Return only the lines of the data below from the line with "2. How does" up to and including the line with "VL p.Asn28Tyr with target Met1 and Tyr30.", exactly as written, with the pictures omitted.

### Supplied material:
▶
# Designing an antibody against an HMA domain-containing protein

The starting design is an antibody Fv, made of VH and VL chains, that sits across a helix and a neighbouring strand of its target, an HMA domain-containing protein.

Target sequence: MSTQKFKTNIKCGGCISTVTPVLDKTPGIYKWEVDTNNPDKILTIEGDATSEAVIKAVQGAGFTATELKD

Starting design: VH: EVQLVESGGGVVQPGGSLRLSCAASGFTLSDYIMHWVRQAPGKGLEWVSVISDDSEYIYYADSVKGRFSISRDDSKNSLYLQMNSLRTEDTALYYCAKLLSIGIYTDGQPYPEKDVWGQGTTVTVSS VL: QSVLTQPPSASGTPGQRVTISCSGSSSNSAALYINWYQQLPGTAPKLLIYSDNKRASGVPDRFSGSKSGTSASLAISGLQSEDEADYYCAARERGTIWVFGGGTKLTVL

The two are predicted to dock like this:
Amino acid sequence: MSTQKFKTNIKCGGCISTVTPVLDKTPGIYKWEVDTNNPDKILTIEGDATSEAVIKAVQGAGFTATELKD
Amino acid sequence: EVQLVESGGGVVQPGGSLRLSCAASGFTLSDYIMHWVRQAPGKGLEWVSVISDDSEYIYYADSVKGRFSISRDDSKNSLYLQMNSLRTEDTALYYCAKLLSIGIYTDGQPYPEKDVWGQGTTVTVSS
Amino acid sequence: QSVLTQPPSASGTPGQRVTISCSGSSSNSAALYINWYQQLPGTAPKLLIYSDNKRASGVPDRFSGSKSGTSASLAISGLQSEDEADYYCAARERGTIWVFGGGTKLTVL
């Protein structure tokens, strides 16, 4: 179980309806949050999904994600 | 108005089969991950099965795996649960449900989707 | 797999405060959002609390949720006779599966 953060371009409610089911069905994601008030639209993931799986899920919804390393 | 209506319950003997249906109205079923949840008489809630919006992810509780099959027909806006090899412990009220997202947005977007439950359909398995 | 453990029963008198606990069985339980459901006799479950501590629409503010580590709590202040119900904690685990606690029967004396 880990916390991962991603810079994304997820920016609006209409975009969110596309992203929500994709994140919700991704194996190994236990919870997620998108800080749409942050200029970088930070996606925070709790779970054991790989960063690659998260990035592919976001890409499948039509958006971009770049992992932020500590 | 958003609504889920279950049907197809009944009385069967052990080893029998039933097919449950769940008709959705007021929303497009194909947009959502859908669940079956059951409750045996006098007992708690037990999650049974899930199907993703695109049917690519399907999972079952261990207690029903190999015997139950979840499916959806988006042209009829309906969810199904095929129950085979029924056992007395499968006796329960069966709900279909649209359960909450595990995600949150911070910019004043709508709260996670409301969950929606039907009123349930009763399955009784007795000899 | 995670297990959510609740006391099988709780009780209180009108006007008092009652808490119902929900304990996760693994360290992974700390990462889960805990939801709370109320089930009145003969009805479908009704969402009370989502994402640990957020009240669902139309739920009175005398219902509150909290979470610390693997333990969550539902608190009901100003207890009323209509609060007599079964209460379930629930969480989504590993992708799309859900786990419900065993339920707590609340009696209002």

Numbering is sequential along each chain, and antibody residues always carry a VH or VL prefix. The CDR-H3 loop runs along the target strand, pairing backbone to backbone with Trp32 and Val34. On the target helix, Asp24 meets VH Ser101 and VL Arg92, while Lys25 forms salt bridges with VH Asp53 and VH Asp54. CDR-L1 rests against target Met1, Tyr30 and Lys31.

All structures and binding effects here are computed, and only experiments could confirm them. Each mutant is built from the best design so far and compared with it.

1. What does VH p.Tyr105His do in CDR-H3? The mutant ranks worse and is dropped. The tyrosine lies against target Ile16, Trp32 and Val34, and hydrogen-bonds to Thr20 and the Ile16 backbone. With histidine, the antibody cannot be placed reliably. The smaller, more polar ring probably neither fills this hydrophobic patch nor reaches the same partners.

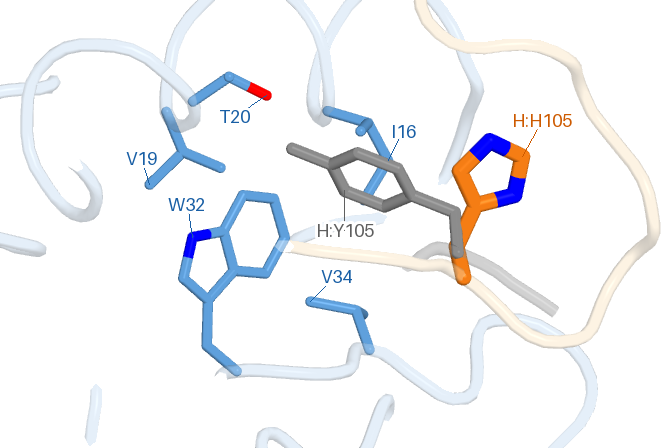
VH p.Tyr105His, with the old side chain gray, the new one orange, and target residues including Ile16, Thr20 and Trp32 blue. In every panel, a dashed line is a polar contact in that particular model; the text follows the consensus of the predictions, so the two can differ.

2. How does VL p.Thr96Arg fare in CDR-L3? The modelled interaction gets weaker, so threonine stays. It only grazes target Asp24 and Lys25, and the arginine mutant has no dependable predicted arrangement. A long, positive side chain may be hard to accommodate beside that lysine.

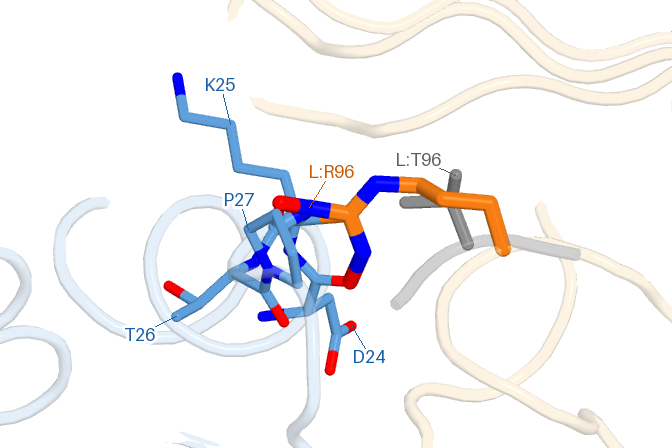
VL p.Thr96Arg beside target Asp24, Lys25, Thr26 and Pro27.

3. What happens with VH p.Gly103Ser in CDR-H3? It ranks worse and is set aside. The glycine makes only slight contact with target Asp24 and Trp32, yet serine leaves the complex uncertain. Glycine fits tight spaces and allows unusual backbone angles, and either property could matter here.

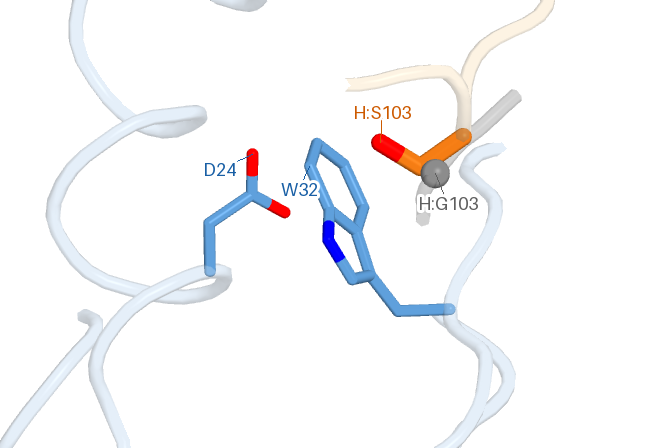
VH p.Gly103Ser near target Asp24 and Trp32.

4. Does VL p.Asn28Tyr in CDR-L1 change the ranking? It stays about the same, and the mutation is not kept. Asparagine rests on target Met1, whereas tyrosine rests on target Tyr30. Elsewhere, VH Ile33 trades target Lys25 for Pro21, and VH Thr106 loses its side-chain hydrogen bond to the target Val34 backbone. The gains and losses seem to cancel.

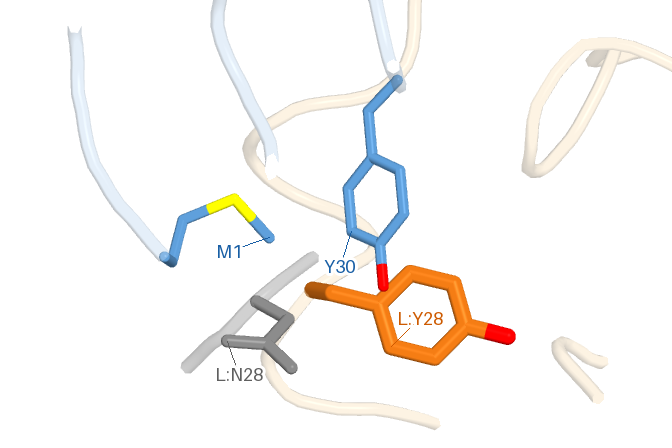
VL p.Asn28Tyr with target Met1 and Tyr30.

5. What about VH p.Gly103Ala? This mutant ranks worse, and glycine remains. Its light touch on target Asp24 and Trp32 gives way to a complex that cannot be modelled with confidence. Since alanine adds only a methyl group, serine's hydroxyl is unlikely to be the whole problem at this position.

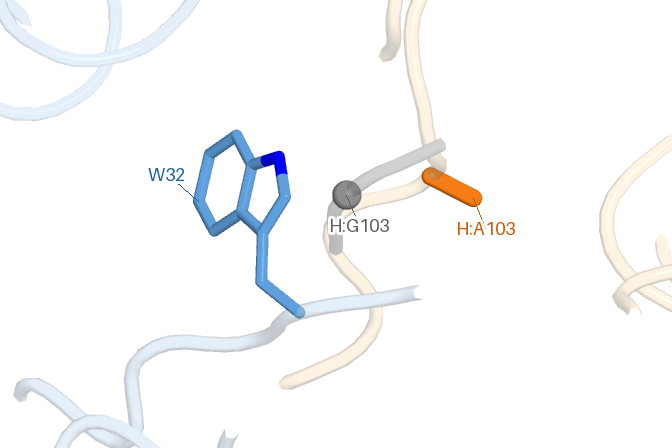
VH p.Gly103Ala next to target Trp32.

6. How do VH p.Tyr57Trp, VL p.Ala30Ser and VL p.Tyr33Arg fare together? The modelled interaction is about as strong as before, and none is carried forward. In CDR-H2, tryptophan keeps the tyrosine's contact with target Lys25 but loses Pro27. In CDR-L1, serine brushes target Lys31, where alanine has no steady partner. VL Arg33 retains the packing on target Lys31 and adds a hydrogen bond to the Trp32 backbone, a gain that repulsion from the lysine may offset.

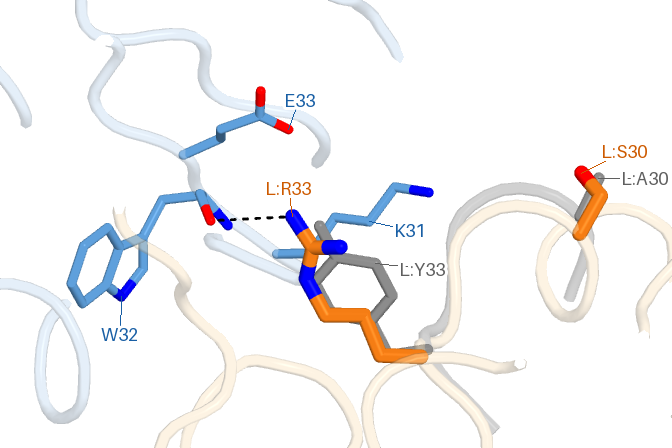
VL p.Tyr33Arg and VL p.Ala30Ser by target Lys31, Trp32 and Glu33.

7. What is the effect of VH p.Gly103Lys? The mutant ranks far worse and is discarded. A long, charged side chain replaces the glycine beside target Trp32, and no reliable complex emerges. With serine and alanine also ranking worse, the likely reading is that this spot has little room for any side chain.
◀
### Final answer:
2. How does VL p.Thr96Arg fare in CDR-L3? The modelled interaction gets weaker, so threonine stays. It only grazes target Asp24 and Lys25, and the arginine mutant has no dependable predicted arrangement. A long, positive side chain may be hard to accommodate beside that lysine.

VL p.Thr96Arg beside target Asp24, Lys25, Thr26 and Pro27.

3. What happens with VH p.Gly103Ser in CDR-H3? It ranks worse and is set aside. The glycine makes only slight contact with target Asp24 and Trp32, yet serine leaves the complex uncertain. Glycine fits tight spaces and allows unusual backbone angles, and either property could matter here.

VH p.Gly103Ser near target Asp24 and Trp32.

4. Does VL p.Asn28Tyr in CDR-L1 change the ranking? It stays about the same, and the mutation is not kept. Asparagine rests on target Met1, whereas tyrosine rests on target Tyr30. Elsewhere, VH Ile33 trades target Lys25 for Pro21, and VH Thr106 loses its side-chain hydrogen bond to the target Val34 backbone. The gains and losses seem to cancel.

VL p.Asn28Tyr with target Met1 and Tyr30.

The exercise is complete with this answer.